Produce a verbatim copy of the records, and keep the images out of it.

INFORMATION GIVEN START

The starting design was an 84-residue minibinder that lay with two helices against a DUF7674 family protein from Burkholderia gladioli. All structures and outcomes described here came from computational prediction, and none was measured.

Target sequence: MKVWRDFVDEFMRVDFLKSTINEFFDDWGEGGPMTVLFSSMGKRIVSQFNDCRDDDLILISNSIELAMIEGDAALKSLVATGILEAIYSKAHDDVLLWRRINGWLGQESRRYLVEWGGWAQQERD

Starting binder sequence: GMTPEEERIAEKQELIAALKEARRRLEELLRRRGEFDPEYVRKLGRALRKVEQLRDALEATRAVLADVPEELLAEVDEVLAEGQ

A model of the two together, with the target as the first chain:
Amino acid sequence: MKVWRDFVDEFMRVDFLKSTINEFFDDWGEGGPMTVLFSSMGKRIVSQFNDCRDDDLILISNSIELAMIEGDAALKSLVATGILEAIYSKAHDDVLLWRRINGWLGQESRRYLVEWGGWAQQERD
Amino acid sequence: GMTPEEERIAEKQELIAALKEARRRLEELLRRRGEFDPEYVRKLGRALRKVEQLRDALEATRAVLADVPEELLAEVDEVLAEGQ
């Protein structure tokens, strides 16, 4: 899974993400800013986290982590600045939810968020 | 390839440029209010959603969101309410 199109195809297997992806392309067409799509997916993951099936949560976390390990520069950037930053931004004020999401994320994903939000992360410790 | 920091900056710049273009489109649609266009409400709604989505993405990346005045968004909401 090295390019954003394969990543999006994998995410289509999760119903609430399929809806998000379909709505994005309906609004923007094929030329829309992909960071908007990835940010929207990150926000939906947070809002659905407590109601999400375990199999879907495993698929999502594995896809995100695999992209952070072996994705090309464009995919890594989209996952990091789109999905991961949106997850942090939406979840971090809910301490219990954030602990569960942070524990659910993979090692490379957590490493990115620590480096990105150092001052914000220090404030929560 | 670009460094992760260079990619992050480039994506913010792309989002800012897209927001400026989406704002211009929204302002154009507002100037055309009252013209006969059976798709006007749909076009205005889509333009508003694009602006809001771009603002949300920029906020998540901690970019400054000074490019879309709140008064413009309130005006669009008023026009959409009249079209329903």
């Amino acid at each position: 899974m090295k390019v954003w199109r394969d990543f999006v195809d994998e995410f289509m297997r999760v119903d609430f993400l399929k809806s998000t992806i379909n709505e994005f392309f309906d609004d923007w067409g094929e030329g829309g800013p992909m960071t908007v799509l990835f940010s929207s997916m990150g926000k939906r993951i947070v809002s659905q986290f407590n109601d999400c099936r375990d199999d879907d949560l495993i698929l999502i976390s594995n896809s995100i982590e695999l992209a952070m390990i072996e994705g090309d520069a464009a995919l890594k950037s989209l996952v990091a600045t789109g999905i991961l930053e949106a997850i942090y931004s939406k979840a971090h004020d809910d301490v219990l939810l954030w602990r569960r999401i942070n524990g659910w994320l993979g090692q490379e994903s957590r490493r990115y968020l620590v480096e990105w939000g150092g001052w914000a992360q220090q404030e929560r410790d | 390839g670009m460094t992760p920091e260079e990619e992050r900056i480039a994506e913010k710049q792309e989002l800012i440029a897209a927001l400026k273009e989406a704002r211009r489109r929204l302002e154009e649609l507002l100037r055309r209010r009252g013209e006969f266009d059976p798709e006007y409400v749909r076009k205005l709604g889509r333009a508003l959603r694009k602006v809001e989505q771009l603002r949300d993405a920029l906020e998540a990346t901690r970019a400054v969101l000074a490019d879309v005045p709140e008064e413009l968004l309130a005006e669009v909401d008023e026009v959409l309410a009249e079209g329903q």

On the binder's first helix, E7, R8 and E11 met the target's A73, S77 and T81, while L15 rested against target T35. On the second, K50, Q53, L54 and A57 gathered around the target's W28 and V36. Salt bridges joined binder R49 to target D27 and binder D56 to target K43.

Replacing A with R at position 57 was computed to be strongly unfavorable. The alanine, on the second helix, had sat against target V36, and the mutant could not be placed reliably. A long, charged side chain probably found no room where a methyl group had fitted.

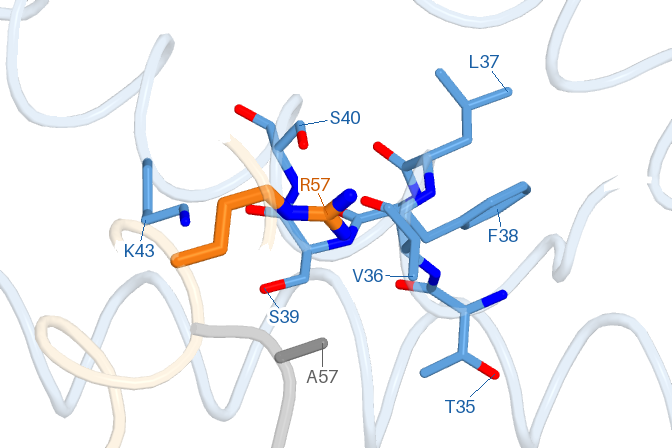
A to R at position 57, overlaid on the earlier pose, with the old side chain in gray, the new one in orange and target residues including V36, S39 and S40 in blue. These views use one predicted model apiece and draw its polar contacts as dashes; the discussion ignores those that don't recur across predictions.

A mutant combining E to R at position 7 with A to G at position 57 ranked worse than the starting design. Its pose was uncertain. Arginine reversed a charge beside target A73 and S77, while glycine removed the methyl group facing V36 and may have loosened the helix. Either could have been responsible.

INFORMATION GIVEN END

● FINAL ANSWER
The starting design was an 84-residue minibinder that lay with two helices against a DUF7674 family protein from Burkholderia gladioli. All structures and outcomes described here came from computational prediction, and none was measured.

Target sequence: MKVWRDFVDEFMRVDFLKSTINEFFDDWGEGGPMTVLFSSMGKRIVSQFNDCRDDDLILISNSIELAMIEGDAALKSLVATGILEAIYSKAHDDVLLWRRINGWLGQESRRYLVEWGGWAQQERD

Starting binder sequence: GMTPEEERIAEKQELIAALKEARRRLEELLRRRGEFDPEYVRKLGRALRKVEQLRDALEATRAVLADVPEELLAEVDEVLAEGQ

A model of the two together, with the target as the first chain:
Amino acid sequence: MKVWRDFVDEFMRVDFLKSTINEFFDDWGEGGPMTVLFSSMGKRIVSQFNDCRDDDLILISNSIELAMIEGDAALKSLVATGILEAIYSKAHDDVLLWRRINGWLGQESRRYLVEWGGWAQQERD
Amino acid sequence: GMTPEEERIAEKQELIAALKEARRRLEELLRRRGEFDPEYVRKLGRALRKVEQLRDALEATRAVLADVPEELLAEVDEVLAEGQ
């Protein structure tokens, strides 16, 4: 899974993400800013986290982590600045939810968020 | 390839440029209010959603969101309410 199109195809297997992806392309067409799509997916993951099936949560976390390990520069950037930053931004004020999401994320994903939000992360410790 | 920091900056710049273009489109649609266009409400709604989505993405990346005045968004909401 090295390019954003394969990543999006994998995410289509999760119903609430399929809806998000379909709505994005309906609004923007094929030329829309992909960071908007990835940010929207990150926000939906947070809002659905407590109601999400375990199999879907495993698929999502594995896809995100695999992209952070072996994705090309464009995919890594989209996952990091789109999905991961949106997850942090939406979840971090809910301490219990954030602990569960942070524990659910993979090692490379957590490493990115620590480096990105150092001052914000220090404030929560 | 670009460094992760260079990619992050480039994506913010792309989002800012897209927001400026989406704002211009929204302002154009507002100037055309009252013209006969059976798709006007749909076009205005889509333009508003694009602006809001771009603002949300920029906020998540901690970019400054000074490019879309709140008064413009309130005006669009008023026009959409009249079209329903």
């Amino acid at each position: 899974m090295k390019v954003w199109r394969d990543f999006v195809d994998e995410f289509m297997r999760v119903d609430f993400l399929k809806s998000t992806i379909n709505e994005f392309f309906d609004d923007w067409g094929e030329g829309g800013p992909m960071t908007v799509l990835f940010s929207s997916m990150g926000k939906r993951i947070v809002s659905q986290f407590n109601d999400c099936r375990d199999d879907d949560l495993i698929l999502i976390s594995n896809s995100i982590e695999l992209a952070m390990i072996e994705g090309d520069a464009a995919l890594k950037s989209l996952v990091a600045t789109g999905i991961l930053e949106a997850i942090y931004s939406k979840a971090h004020d809910d301490v219990l939810l954030w602990r569960r999401i942070n524990g659910w994320l993979g090692q490379e994903s957590r490493r990115y968020l620590v480096e990105w939000g150092g001052w914000a992360q220090q404030e929560r410790d | 390839g670009m460094t992760p920091e260079e990619e992050r900056i480039a994506e913010k710049q792309e989002l800012i440029a897209a927001l400026k273009e989406a704002r211009r489109r929204l302002e154009e649609l507002l100037r055309r209010r009252g013209e006969f266009d059976p798709e006007y409400v749909r076009k205005l709604g889509r333009a508003l959603r694009k602006v809001e989505q771009l603002r949300d993405a920029l906020e998540a990346t901690r970019a400054v969101l000074a490019d879309v005045p709140e008064e413009l968004l309130a005006e669009v909401d008023e026009v959409l309410a009249e079209g329903q």

On the binder's first helix, E7, R8 and E11 met the target's A73, S77 and T81, while L15 rested against target T35. On the second, K50, Q53, L54 and A57 gathered around the target's W28 and V36. Salt bridges joined binder R49 to target D27 and binder D56 to target K43.

Replacing A with R at position 57 was computed to be strongly unfavorable. The alanine, on the second helix, had sat against target V36, and the mutant could not be placed reliably. A long, charged side chain probably found no room where a methyl group had fitted.

A to R at position 57, overlaid on the earlier pose, with the old side chain in gray, the new one in orange and target residues including V36, S39 and S40 in blue. These views use one predicted model apiece and draw its polar contacts as dashes; the discussion ignores those that don't recur across predictions.

A mutant combining E to R at position 7 with A to G at position 57 ranked worse than the starting design. Its pose was uncertain. Arginine reversed a charge beside target A73 and S77, while glycine removed the methyl group facing V36 and may have loosened the helix. Either could have been responsible.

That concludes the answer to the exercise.